◆ TASK TO COMPLETE: Whenever a picture appears in the data, skip it and write out all other material exactly.

◆ SUPPLIED DATA:
▼

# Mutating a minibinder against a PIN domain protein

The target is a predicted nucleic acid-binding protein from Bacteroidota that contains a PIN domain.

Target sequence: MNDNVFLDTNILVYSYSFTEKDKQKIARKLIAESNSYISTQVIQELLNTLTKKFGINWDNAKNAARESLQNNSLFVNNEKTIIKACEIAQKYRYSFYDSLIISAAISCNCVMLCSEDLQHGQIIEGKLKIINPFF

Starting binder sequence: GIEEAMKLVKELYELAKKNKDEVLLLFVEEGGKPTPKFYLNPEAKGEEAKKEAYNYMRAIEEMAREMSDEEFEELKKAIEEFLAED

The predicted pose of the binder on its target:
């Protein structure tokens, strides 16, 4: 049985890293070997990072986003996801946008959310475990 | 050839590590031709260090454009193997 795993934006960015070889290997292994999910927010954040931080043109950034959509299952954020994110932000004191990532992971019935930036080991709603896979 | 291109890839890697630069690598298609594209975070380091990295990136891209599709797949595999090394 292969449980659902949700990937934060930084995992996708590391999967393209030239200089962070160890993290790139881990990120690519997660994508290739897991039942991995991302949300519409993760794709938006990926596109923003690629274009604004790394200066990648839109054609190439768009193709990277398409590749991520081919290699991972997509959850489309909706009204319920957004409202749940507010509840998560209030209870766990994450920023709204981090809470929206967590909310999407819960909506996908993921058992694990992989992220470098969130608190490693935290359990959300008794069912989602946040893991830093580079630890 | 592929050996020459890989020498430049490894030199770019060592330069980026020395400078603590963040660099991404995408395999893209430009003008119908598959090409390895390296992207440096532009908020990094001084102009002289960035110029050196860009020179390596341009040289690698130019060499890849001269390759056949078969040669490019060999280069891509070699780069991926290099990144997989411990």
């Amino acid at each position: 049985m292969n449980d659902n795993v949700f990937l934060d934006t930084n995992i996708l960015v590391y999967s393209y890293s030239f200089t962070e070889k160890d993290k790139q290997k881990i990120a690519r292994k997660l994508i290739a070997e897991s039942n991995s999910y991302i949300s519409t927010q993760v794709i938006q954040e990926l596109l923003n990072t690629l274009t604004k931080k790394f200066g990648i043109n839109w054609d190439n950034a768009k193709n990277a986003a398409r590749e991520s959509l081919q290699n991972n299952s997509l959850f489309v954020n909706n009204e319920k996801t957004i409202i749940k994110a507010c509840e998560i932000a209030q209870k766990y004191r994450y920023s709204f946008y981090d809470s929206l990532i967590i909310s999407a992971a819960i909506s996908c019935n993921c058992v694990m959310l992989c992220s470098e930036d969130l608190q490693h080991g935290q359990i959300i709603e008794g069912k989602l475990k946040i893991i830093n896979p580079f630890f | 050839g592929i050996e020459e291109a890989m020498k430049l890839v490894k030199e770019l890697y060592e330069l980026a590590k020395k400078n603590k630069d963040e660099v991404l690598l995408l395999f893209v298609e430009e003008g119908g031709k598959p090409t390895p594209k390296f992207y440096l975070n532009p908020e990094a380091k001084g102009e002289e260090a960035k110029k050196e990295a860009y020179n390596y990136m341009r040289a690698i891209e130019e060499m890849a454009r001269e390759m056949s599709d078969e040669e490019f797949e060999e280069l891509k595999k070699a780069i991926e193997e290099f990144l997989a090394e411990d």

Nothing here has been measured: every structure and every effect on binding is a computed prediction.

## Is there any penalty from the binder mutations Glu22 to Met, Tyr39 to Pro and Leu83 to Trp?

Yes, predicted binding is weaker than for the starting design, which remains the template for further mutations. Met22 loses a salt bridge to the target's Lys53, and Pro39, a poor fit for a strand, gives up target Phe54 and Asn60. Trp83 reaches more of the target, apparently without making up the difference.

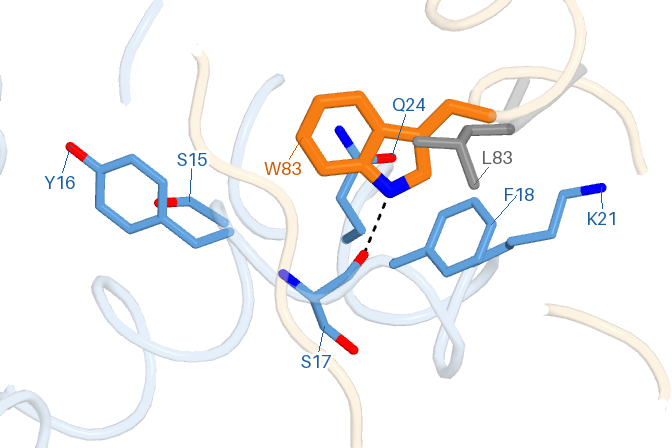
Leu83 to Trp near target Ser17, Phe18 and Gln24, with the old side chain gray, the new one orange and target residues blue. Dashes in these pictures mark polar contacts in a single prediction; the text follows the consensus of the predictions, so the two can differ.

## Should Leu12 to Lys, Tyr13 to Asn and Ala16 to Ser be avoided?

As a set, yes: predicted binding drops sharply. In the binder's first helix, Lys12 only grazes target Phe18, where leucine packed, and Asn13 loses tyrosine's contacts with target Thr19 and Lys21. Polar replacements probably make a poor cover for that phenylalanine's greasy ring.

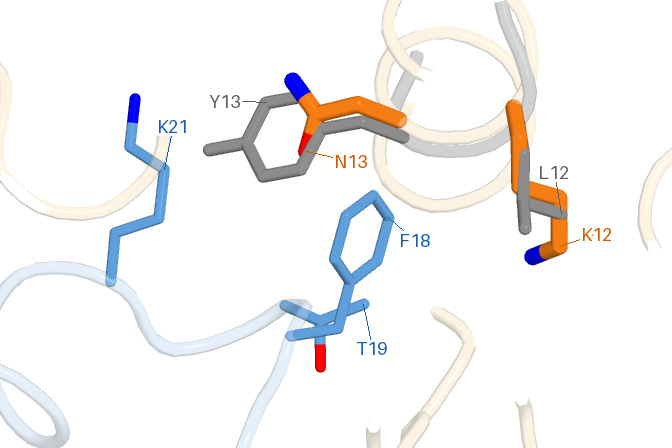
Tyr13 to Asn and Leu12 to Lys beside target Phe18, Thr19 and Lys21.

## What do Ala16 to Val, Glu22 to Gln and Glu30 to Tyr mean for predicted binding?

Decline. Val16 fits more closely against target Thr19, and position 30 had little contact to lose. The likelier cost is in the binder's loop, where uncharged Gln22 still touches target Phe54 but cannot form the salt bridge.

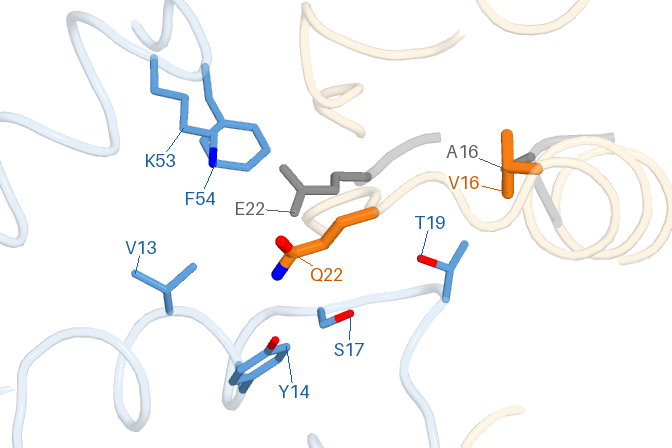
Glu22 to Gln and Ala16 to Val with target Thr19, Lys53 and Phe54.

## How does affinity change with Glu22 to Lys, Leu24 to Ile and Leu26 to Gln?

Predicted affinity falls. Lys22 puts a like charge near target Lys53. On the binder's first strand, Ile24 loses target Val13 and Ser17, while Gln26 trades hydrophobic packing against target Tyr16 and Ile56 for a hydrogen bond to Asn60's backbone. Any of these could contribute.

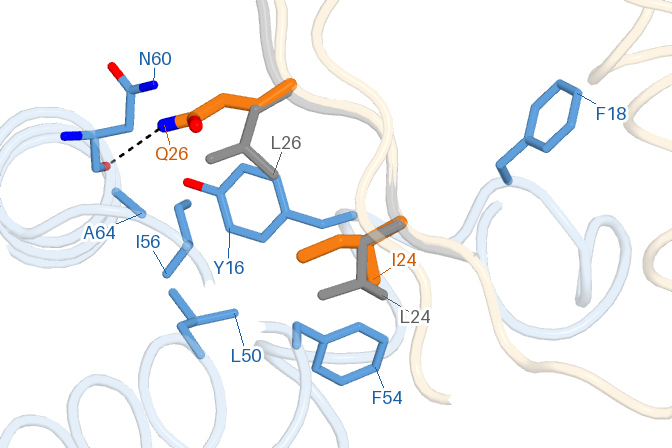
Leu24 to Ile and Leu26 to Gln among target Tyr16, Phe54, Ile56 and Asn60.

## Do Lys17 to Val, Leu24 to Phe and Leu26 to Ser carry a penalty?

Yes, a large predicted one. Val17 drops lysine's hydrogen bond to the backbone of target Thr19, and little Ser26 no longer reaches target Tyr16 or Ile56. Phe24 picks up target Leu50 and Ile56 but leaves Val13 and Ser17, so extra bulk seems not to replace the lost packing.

▲

◆ SOLUTION FOR THIS PROBLEM:
# Mutating a minibinder against a PIN domain protein

The target is a predicted nucleic acid-binding protein from Bacteroidota that contains a PIN domain.

Target sequence: MNDNVFLDTNILVYSYSFTEKDKQKIARKLIAESNSYISTQVIQELLNTLTKKFGINWDNAKNAARESLQNNSLFVNNEKTIIKACEIAQKYRYSFYDSLIISAAISCNCVMLCSEDLQHGQIIEGKLKIINPFF

Starting binder sequence: GIEEAMKLVKELYELAKKNKDEVLLLFVEEGGKPTPKFYLNPEAKGEEAKKEAYNYMRAIEEMAREMSDEEFEELKKAIEEFLAED

The predicted pose of the binder on its target:
């Protein structure tokens, strides 16, 4: 049985890293070997990072986003996801946008959310475990 | 050839590590031709260090454009193997 795993934006960015070889290997292994999910927010954040931080043109950034959509299952954020994110932000004191990532992971019935930036080991709603896979 | 291109890839890697630069690598298609594209975070380091990295990136891209599709797949595999090394 292969449980659902949700990937934060930084995992996708590391999967393209030239200089962070160890993290790139881990990120690519997660994508290739897991039942991995991302949300519409993760794709938006990926596109923003690629274009604004790394200066990648839109054609190439768009193709990277398409590749991520081919290699991972997509959850489309909706009204319920957004409202749940507010509840998560209030209870766990994450920023709204981090809470929206967590909310999407819960909506996908993921058992694990992989992220470098969130608190490693935290359990959300008794069912989602946040893991830093580079630890 | 592929050996020459890989020498430049490894030199770019060592330069980026020395400078603590963040660099991404995408395999893209430009003008119908598959090409390895390296992207440096532009908020990094001084102009002289960035110029050196860009020179390596341009040289690698130019060499890849001269390759056949078969040669490019060999280069891509070699780069991926290099990144997989411990």
């Amino acid at each position: 049985m292969n449980d659902n795993v949700f990937l934060d934006t930084n995992i996708l960015v590391y999967s393209y890293s030239f200089t962070e070889k160890d993290k790139q290997k881990i990120a690519r292994k997660l994508i290739a070997e897991s039942n991995s999910y991302i949300s519409t927010q993760v794709i938006q954040e990926l596109l923003n990072t690629l274009t604004k931080k790394f200066g990648i043109n839109w054609d190439n950034a768009k193709n990277a986003a398409r590749e991520s959509l081919q290699n991972n299952s997509l959850f489309v954020n909706n009204e319920k996801t957004i409202i749940k994110a507010c509840e998560i932000a209030q209870k766990y004191r994450y920023s709204f946008y981090d809470s929206l990532i967590i909310s999407a992971a819960i909506s996908c019935n993921c058992v694990m959310l992989c992220s470098e930036d969130l608190q490693h080991g935290q359990i959300i709603e008794g069912k989602l475990k946040i893991i830093n896979p580079f630890f | 050839g592929i050996e020459e291109a890989m020498k430049l890839v490894k030199e770019l890697y060592e330069l980026a590590k020395k400078n603590k630069d963040e660099v991404l690598l995408l395999f893209v298609e430009e003008g119908g031709k598959p090409t390895p594209k390296f992207y440096l975070n532009p908020e990094a380091k001084g102009e002289e260090a960035k110029k050196e990295a860009y020179n390596y990136m341009r040289a690698i891209e130019e060499m890849a454009r001269e390759m056949s599709d078969e040669e490019f797949e060999e280069l891509k595999k070699a780069i991926e193997e290099f990144l997989a090394e411990d």

Nothing here has been measured: every structure and every effect on binding is a computed prediction.

## Is there any penalty from the binder mutations Glu22 to Met, Tyr39 to Pro and Leu83 to Trp?

Yes, predicted binding is weaker than for the starting design, which remains the template for further mutations. Met22 loses a salt bridge to the target's Lys53, and Pro39, a poor fit for a strand, gives up target Phe54 and Asn60. Trp83 reaches more of the target, apparently without making up the difference.

Leu83 to Trp near target Ser17, Phe18 and Gln24, with the old side chain gray, the new one orange and target residues blue. Dashes in these pictures mark polar contacts in a single prediction; the text follows the consensus of the predictions, so the two can differ.

## Should Leu12 to Lys, Tyr13 to Asn and Ala16 to Ser be avoided?

As a set, yes: predicted binding drops sharply. In the binder's first helix, Lys12 only grazes target Phe18, where leucine packed, and Asn13 loses tyrosine's contacts with target Thr19 and Lys21. Polar replacements probably make a poor cover for that phenylalanine's greasy ring.

Tyr13 to Asn and Leu12 to Lys beside target Phe18, Thr19 and Lys21.

## What do Ala16 to Val, Glu22 to Gln and Glu30 to Tyr mean for predicted binding?

Decline. Val16 fits more closely against target Thr19, and position 30 had little contact to lose. The likelier cost is in the binder's loop, where uncharged Gln22 still touches target Phe54 but cannot form the salt bridge.

Glu22 to Gln and Ala16 to Val with target Thr19, Lys53 and Phe54.

## How does affinity change with Glu22 to Lys, Leu24 to Ile and Leu26 to Gln?

Predicted affinity falls. Lys22 puts a like charge near target Lys53. On the binder's first strand, Ile24 loses target Val13 and Ser17, while Gln26 trades hydrophobic packing against target Tyr16 and Ile56 for a hydrogen bond to Asn60's backbone. Any of these could contribute.

Leu24 to Ile and Leu26 to Gln among target Tyr16, Phe54, Ile56 and Asn60.

## Do Lys17 to Val, Leu24 to Phe and Leu26 to Ser carry a penalty?

Yes, a large predicted one. Val17 drops lysine's hydrogen bond to the backbone of target Thr19, and little Ser26 no longer reaches target Tyr16 or Ile56. Phe24 picks up target Leu50 and Ile56 but leaves Val13 and Ser17, so extra bulk seems not to replace the lost packing.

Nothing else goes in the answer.